世界にも旅順要塞を陥落させた指揮官として知られた彼が、なぜ殉死という死に方を選んだのか・・・。
近代と武士道が混在した時代を振り返りたいと思います。
1912年9月13日、明治天皇の大葬が執り行われました。その最中、乃木希典・静子夫人は殉死して果てます。
乃木将軍と言えば、日露戦争での旅順攻防戦で旅順要塞を陥落させた指揮官として世界的にも知られていた人物です。
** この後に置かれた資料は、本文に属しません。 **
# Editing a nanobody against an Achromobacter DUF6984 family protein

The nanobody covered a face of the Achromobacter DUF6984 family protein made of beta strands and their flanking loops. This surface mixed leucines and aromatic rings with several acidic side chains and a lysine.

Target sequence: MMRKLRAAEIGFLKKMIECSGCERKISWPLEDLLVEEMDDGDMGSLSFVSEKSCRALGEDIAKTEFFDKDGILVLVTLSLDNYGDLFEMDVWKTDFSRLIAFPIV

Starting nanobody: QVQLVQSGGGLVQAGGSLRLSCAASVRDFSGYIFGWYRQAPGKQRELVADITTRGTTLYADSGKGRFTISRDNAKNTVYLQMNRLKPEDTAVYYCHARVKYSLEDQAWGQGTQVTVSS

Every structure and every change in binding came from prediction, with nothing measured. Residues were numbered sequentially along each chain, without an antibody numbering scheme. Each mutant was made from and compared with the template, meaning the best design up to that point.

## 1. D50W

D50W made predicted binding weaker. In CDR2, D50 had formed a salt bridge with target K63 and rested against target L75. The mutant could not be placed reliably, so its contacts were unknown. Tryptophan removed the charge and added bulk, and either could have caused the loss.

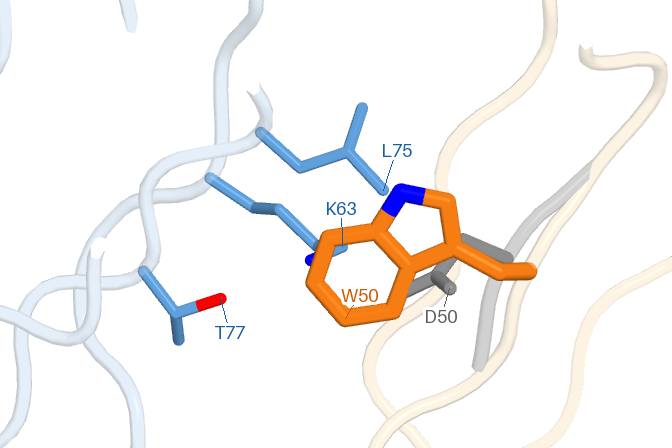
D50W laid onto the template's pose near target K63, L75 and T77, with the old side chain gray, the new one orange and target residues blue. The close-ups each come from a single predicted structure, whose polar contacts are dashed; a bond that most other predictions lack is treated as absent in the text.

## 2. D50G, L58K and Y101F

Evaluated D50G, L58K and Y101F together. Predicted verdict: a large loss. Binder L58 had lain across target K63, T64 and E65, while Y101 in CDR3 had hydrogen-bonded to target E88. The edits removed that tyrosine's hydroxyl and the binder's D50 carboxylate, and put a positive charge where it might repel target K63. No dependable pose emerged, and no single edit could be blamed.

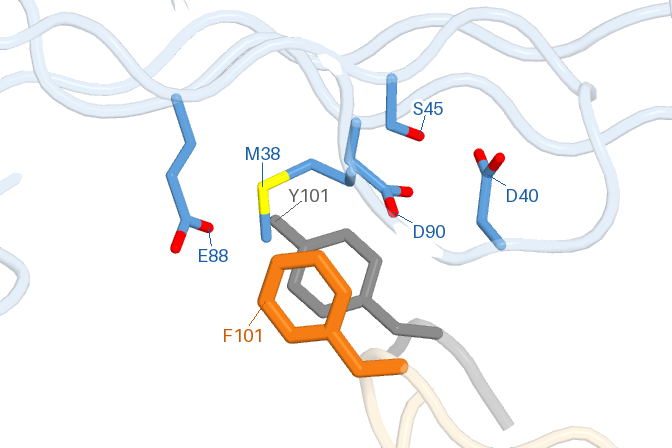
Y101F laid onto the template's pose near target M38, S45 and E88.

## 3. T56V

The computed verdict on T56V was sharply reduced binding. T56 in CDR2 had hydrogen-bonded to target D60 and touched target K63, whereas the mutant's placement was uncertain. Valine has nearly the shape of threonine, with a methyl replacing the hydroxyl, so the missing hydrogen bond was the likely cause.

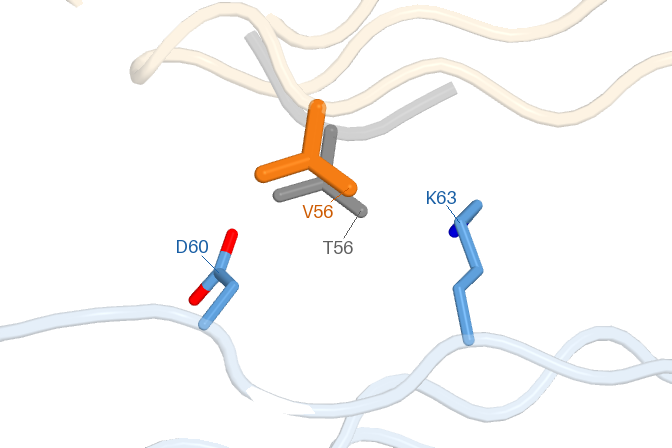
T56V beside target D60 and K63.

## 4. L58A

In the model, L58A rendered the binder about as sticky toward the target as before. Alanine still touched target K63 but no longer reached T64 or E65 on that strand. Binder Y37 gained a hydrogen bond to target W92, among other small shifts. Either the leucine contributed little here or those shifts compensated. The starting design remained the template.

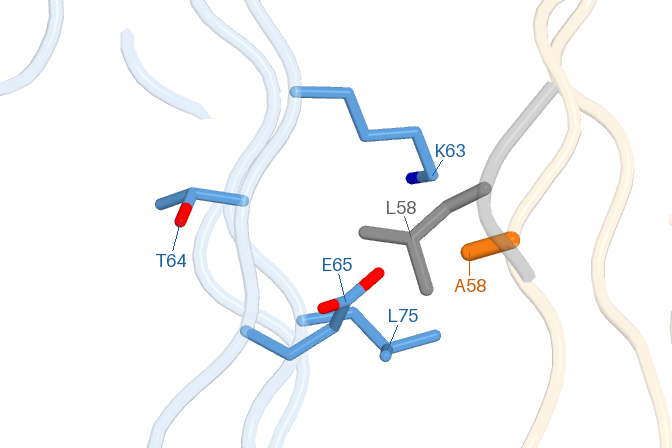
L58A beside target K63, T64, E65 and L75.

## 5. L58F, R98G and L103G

旅順要塞は当時の技術と兵器の粋を集めた「永久要塞」として名高く、ロシアも「数年は持ちこたえる」と豪語していた要塞で、それを半年で陥落させた指揮官なので、当然欧米でも名前は知られていました。
その彼が、殉死というおよそ前時代的な死に方を選んだことは当時の欧米で広く報道されました。
しかし戦時中からの彼の言動から考えると、この選択は十分予想できたともいえます。
旅順要塞攻防終了後、乃木は守備隊指揮官ステッセルと会談し対等の立場で面会し記念撮影を行っています。
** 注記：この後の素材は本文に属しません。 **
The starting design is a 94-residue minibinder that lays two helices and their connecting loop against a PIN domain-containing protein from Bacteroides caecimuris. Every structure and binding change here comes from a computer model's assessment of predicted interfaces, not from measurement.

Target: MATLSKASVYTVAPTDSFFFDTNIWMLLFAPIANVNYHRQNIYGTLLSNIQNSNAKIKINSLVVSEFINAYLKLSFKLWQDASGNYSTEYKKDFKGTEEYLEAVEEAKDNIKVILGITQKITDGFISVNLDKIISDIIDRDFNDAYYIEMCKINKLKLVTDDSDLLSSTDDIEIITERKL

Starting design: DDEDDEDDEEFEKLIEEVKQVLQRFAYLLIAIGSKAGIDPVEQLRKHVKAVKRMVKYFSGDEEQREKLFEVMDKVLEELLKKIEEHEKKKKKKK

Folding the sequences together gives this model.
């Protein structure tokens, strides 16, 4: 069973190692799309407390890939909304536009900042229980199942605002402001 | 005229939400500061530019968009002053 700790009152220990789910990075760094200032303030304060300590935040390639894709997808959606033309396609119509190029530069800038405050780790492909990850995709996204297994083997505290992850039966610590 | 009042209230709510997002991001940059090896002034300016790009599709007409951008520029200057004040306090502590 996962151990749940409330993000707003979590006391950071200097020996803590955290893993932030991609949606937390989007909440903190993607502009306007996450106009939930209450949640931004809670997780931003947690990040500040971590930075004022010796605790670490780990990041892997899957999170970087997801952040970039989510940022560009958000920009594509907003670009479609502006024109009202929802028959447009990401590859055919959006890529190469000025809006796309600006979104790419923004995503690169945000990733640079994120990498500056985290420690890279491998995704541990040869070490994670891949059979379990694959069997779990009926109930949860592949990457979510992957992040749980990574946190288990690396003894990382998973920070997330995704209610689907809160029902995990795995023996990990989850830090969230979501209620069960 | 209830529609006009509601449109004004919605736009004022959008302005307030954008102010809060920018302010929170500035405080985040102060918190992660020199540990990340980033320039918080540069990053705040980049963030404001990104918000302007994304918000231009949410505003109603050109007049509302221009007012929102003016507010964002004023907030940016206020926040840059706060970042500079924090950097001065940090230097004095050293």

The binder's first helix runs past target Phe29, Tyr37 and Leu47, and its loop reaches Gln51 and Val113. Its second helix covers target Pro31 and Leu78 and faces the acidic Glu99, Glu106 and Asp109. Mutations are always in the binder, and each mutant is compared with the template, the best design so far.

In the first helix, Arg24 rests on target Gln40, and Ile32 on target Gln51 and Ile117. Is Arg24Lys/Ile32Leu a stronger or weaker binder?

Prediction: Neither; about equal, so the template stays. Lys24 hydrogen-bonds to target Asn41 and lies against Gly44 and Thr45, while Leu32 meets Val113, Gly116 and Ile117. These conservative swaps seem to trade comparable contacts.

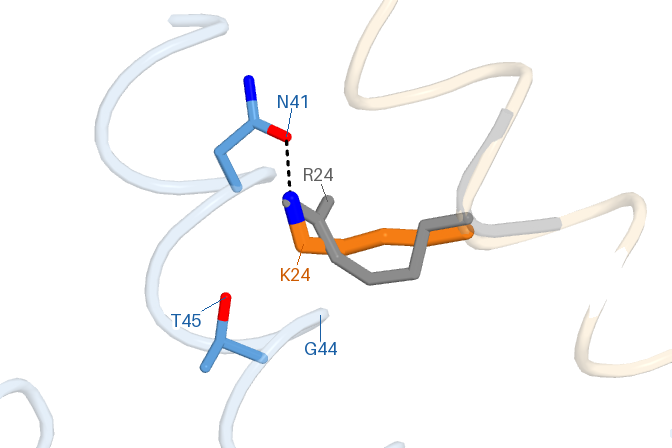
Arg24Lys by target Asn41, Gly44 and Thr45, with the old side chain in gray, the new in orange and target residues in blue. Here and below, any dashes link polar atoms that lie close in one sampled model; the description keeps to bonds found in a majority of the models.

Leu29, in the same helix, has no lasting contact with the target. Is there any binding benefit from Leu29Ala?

また、互いに贈り物を贈り合い奮闘をたたえ合っているのです。勝者としてあまりに謙虚で、敗者に対する気遣いは各国から賞賛を得ることになりました。
反面、明治天皇には多くの将兵を死なせたことを悔い、許されるなら自刃してお詫びしたいと涙ながらに訴えたと言われています。
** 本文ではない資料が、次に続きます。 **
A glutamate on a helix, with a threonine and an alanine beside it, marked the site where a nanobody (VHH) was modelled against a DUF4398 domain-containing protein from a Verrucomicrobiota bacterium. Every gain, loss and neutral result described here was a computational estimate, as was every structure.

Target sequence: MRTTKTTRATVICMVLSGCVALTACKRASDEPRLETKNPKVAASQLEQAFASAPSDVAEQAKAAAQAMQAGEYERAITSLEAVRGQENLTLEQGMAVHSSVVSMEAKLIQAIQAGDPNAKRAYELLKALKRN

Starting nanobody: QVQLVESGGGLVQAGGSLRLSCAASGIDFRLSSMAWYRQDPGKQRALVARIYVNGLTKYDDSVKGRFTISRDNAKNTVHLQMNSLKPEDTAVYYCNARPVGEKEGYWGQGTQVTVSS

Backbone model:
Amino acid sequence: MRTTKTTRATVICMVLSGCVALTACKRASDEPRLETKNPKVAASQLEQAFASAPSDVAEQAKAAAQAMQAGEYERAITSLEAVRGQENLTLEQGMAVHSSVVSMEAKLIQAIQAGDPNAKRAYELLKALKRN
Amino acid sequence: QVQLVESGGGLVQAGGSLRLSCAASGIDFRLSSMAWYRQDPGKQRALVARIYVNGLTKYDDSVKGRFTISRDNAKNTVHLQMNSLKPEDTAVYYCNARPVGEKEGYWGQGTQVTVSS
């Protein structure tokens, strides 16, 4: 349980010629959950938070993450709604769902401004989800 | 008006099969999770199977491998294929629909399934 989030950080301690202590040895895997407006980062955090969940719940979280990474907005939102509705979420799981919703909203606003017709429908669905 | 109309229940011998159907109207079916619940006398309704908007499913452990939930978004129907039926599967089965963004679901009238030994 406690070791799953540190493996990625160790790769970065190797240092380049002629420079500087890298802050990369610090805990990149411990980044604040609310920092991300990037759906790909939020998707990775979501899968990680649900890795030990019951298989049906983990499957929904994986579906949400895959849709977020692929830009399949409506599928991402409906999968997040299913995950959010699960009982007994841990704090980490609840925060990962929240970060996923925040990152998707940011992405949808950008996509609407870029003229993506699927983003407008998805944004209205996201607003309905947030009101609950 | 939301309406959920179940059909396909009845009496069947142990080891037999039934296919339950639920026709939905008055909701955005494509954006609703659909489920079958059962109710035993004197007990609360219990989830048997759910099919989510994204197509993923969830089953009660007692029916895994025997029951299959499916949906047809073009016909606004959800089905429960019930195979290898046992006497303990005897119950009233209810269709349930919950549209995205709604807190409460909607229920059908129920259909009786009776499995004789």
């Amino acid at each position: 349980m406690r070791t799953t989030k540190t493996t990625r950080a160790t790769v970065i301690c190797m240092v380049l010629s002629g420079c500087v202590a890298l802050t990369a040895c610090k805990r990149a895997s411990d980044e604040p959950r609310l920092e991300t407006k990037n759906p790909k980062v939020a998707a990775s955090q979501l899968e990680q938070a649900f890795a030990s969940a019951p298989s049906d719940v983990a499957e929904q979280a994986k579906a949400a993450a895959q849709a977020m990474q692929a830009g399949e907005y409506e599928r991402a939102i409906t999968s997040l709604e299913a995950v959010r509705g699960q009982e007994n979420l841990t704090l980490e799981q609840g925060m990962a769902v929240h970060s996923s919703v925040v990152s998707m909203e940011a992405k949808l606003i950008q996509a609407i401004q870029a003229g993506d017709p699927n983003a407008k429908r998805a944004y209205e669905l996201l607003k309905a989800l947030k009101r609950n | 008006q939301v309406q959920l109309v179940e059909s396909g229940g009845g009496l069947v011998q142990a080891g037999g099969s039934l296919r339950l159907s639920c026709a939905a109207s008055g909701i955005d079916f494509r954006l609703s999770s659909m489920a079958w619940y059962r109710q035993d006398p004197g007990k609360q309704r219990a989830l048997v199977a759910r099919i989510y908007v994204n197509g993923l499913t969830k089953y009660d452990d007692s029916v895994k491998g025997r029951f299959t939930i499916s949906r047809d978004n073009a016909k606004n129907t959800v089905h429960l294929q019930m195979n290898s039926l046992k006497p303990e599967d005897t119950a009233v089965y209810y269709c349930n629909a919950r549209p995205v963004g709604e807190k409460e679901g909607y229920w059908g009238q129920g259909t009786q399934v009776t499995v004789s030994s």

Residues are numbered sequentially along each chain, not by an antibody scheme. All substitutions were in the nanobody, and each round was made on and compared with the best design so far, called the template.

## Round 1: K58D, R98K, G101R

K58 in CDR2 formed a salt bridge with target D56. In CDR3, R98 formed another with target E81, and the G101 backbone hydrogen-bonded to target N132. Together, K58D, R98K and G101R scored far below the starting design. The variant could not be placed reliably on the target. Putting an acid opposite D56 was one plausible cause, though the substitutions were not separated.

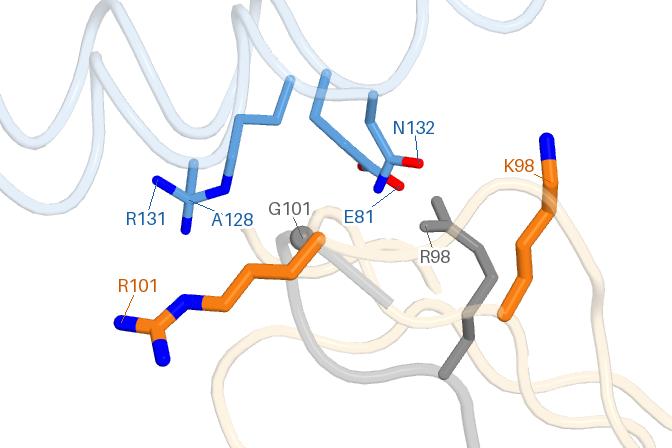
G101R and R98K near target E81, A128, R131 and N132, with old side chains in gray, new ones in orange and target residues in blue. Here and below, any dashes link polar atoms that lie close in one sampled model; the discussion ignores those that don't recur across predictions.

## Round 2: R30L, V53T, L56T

明治天皇は死ぬのは自分が死んでからにしろと乃木を諫め、乃木は後に学習院長となり昭和天皇など多くの皇族を教育することになるのです。
学習院で行われた乃木式教育は昭和天皇はじめ多くの人物にとって人格形成に大きな影響を与えました。
昭和天皇は後に乃木が最も思春期の人格形成に影響を与えたと後述されているくらいです。
そんな彼が、古式に則り割腹しつつ、夫人が懐剣を胸に突き立てたのを見届けた後軍刀を膝に挟んで喉を突いて絶命しました。
近代戦の歴史を変えた立役者が、武士道に則った死を選んだという・・・理解できるような理解できないような事件があったのが9月になります。